Pour être allés au Nagorno-Karrabakh, une dizaine de nos parlementaires sont fichés comme indésirables en Azerbaïdjan. Lettre à leur ambassadeur.

Monsieur l’Ambassadeur d’Azerbaïdjan,

Votre pays doit receler des contrées magnifiques, où vivent, comme dans toutes les régions du monde, des parents et des enfants qui n’aspirent qu’à une chose : la paix.

Plusieurs parmi nous n’avons plus l’occasion de les rencontrer, de voir les sourires éclairer leurs visages sur les marchés, derrière des étals colorés de légumes, fruits de récoltes non encore intensives.

Parce que nous sommes désormais recensés sur votre "Blacklist", fichés comme indésirables dans votre pays.

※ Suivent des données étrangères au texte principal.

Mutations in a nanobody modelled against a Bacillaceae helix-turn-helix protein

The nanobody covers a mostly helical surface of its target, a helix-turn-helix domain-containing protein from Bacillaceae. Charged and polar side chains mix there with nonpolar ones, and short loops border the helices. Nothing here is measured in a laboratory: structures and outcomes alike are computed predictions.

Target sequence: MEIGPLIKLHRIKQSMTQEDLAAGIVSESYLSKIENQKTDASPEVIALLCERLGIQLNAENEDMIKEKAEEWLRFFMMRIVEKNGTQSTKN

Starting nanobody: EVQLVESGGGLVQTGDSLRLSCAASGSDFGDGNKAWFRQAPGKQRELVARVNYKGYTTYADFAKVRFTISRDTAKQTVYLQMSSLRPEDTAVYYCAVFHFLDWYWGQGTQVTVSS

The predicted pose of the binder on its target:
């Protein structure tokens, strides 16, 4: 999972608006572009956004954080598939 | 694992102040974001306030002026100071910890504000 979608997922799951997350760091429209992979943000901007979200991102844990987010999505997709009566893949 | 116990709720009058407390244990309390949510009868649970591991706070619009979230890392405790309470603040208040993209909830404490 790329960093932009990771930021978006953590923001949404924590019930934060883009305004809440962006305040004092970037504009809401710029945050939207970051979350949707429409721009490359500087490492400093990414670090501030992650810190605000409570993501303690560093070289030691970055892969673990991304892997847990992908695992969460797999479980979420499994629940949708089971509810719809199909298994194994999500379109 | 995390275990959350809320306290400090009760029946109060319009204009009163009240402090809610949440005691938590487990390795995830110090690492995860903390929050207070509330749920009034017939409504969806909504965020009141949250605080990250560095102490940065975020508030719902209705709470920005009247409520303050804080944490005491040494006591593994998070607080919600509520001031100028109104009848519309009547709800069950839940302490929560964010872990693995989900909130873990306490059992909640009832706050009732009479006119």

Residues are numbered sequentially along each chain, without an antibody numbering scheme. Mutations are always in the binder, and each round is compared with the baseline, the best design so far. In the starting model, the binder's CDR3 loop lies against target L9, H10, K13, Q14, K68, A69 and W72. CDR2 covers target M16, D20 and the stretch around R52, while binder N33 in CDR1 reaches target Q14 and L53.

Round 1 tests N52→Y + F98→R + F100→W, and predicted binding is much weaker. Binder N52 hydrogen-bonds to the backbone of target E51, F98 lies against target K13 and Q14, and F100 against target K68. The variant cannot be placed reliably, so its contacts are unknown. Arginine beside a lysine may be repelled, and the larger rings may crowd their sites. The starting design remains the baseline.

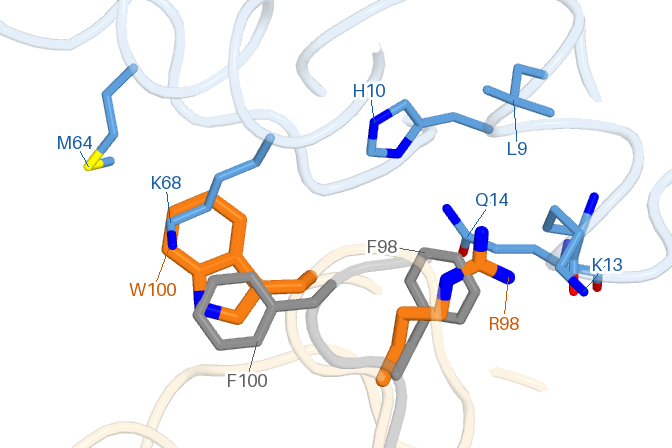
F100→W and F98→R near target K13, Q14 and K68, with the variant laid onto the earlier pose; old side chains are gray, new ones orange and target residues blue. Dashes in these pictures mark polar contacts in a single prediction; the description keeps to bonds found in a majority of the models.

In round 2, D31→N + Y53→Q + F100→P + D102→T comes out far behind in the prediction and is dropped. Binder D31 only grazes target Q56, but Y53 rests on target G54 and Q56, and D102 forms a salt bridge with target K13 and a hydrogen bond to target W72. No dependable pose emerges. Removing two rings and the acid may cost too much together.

Notre faute originelle ? En tant que parlementaires, belges, bruxellois, flamands et wallons, avoir serré les mains de mères et de pères sur le marché de Stepanaker, la capitale du Nagorno Karabagh, aujourd’hui devenu Artsakh. Cette République autoproclamée qui, depuis 26 ans, revendique son indépendance d’avec votre pays, l’Azerbaïdjan.

Pas comme en Belgique

Notre propos n’est pas de développer ici les enjeux de ce conflit gelé - avec toujours trop de morts chaque année aux frontières - qui résulte de la tension entre deux principes fondamentaux : le droit à l’autodétermination des peuples et celui de l’intégrité territoriale. Deux principes que nous déclinons de façon originale ici en Belgique, depuis bientôt deux cents ans, et sans victime.

Mais notre modèle n’est pas exportable, car chaque histoire recèle ses spécificités et nécessite l’élaboration de solutions originales et adaptées. Dans votre situation, un mandat a été confié au Groupe de Minsk pour formuler des pistes de solution.

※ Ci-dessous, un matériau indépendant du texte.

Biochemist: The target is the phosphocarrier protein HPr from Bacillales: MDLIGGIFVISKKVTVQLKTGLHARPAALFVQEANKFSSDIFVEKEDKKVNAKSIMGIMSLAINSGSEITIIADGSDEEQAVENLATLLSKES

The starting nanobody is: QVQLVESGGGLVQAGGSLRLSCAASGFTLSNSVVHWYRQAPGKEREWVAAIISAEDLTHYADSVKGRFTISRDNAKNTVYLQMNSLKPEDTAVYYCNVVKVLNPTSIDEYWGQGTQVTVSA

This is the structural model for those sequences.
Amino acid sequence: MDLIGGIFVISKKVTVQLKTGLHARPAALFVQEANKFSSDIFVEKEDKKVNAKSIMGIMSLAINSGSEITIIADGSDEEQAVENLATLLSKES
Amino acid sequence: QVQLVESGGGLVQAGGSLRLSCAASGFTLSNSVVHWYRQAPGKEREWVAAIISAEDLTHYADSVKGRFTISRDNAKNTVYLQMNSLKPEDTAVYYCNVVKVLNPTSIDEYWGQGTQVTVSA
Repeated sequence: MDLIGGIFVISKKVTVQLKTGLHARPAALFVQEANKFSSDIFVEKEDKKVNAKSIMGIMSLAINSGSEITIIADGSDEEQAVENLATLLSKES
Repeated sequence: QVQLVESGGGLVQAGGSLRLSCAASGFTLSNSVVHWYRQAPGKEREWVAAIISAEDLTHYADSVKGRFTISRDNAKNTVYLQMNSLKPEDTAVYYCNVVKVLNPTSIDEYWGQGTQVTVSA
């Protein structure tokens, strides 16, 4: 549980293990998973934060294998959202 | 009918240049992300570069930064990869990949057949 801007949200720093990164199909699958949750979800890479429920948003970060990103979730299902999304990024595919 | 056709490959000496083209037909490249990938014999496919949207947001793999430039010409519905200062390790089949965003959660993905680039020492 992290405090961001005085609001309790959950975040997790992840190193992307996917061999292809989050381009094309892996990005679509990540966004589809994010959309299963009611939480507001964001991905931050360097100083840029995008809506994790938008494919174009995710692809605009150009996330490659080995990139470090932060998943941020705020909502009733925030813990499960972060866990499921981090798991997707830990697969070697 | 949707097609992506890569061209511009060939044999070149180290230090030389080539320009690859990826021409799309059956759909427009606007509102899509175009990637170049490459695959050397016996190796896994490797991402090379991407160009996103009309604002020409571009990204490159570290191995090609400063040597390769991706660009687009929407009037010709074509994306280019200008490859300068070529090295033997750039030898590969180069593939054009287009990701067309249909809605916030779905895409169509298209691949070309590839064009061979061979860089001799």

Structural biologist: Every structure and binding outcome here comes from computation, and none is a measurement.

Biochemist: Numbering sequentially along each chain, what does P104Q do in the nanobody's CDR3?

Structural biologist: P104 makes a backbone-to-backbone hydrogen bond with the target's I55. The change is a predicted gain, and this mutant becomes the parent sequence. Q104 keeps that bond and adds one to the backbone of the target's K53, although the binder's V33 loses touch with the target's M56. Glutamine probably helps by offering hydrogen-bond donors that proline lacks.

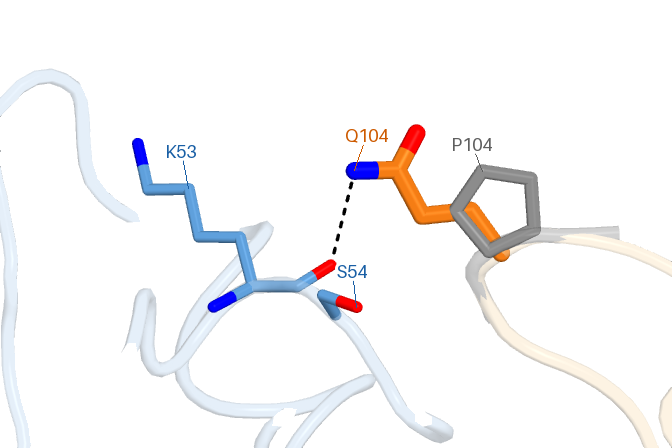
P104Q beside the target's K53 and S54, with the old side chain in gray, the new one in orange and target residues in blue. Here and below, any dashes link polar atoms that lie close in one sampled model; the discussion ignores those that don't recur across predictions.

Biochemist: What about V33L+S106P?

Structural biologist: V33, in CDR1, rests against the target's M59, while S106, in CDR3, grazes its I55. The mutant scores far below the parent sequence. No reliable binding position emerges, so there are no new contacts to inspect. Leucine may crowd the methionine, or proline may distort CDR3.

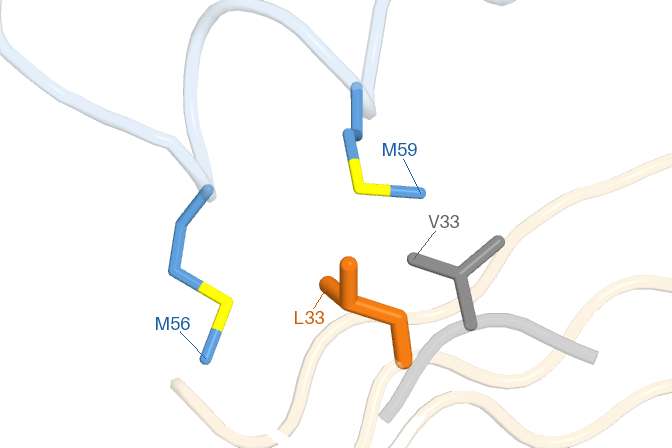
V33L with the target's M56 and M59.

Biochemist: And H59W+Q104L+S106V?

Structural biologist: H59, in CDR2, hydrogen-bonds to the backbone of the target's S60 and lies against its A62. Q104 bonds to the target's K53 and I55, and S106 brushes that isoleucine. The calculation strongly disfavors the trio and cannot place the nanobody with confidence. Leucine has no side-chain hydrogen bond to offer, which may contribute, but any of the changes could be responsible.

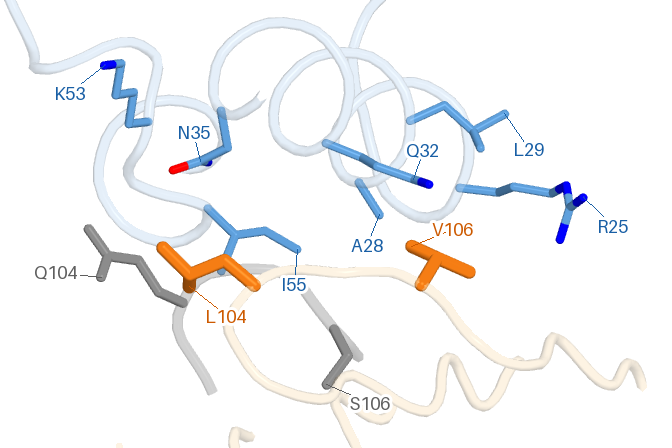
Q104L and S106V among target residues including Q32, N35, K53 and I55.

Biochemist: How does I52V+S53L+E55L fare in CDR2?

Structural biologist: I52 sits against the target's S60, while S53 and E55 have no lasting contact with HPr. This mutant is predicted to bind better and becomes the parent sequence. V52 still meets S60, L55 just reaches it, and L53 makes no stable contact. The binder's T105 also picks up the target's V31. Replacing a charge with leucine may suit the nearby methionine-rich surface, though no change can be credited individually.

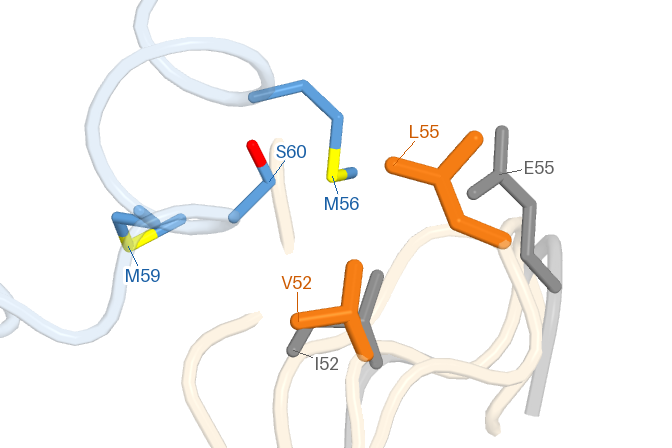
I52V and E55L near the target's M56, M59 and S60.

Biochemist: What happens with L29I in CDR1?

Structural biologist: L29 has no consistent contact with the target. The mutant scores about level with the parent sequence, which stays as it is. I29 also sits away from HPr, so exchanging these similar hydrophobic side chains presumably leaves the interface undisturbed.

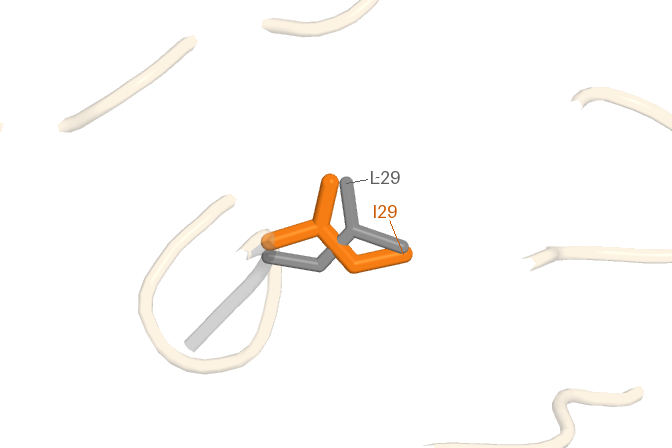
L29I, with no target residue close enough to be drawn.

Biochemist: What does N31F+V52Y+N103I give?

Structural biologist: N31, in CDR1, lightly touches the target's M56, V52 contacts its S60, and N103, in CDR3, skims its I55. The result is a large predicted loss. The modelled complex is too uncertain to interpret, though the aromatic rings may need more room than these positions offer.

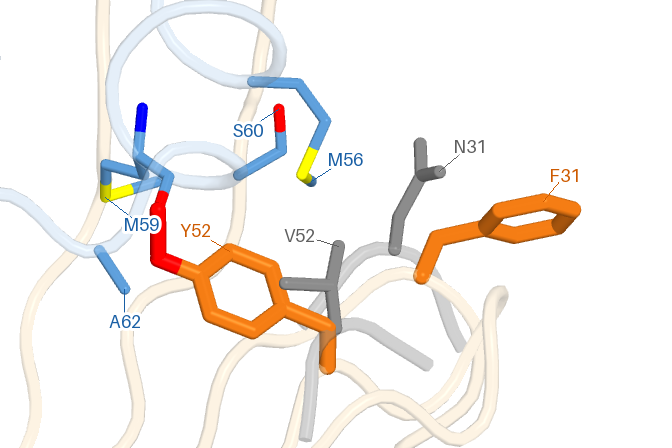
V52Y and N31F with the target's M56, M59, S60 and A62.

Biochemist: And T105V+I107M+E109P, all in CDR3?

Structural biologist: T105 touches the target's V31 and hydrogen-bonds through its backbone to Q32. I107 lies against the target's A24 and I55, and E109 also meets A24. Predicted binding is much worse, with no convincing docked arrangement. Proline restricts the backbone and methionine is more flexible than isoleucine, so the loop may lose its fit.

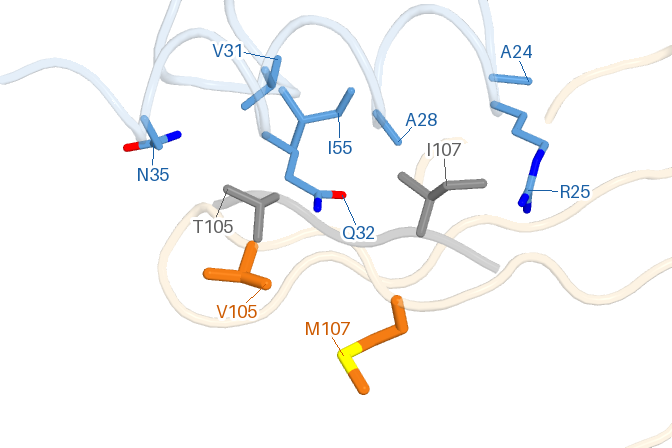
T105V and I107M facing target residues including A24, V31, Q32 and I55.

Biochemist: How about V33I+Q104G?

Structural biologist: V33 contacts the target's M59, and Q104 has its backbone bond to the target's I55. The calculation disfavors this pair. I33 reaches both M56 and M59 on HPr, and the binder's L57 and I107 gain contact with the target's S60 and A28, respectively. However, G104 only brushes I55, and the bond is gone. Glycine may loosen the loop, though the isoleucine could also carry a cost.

Tensions exportées à l’étranger

Nous n’avons de leçon à donner à personne. Nous tenons seulement à rappeler ici que notre motivation première, celle qui est à la base de nos différentes visites au Nagorno Karabagh, prend sa source dans une volonté d’assurer le meilleur "Vivre ensemble" ici à Bruxelles et en Belgique. Un "Vivre ensemble" de plus en plus malmené, fragilisé par les replis identitaires des nombreuses communautés qui ont fait le choix de s’ancrer dans nos régions et de partager nos destinées. Car oui, les tensions qui se déclinent à des milliers de kilomètres d’ici, exacerbent, antennes paraboliques obligent, les sensibilités de celles et ceux qui sont devenus nos concitoyens.

Des mines tantôt azéries, tantôt arméniennes.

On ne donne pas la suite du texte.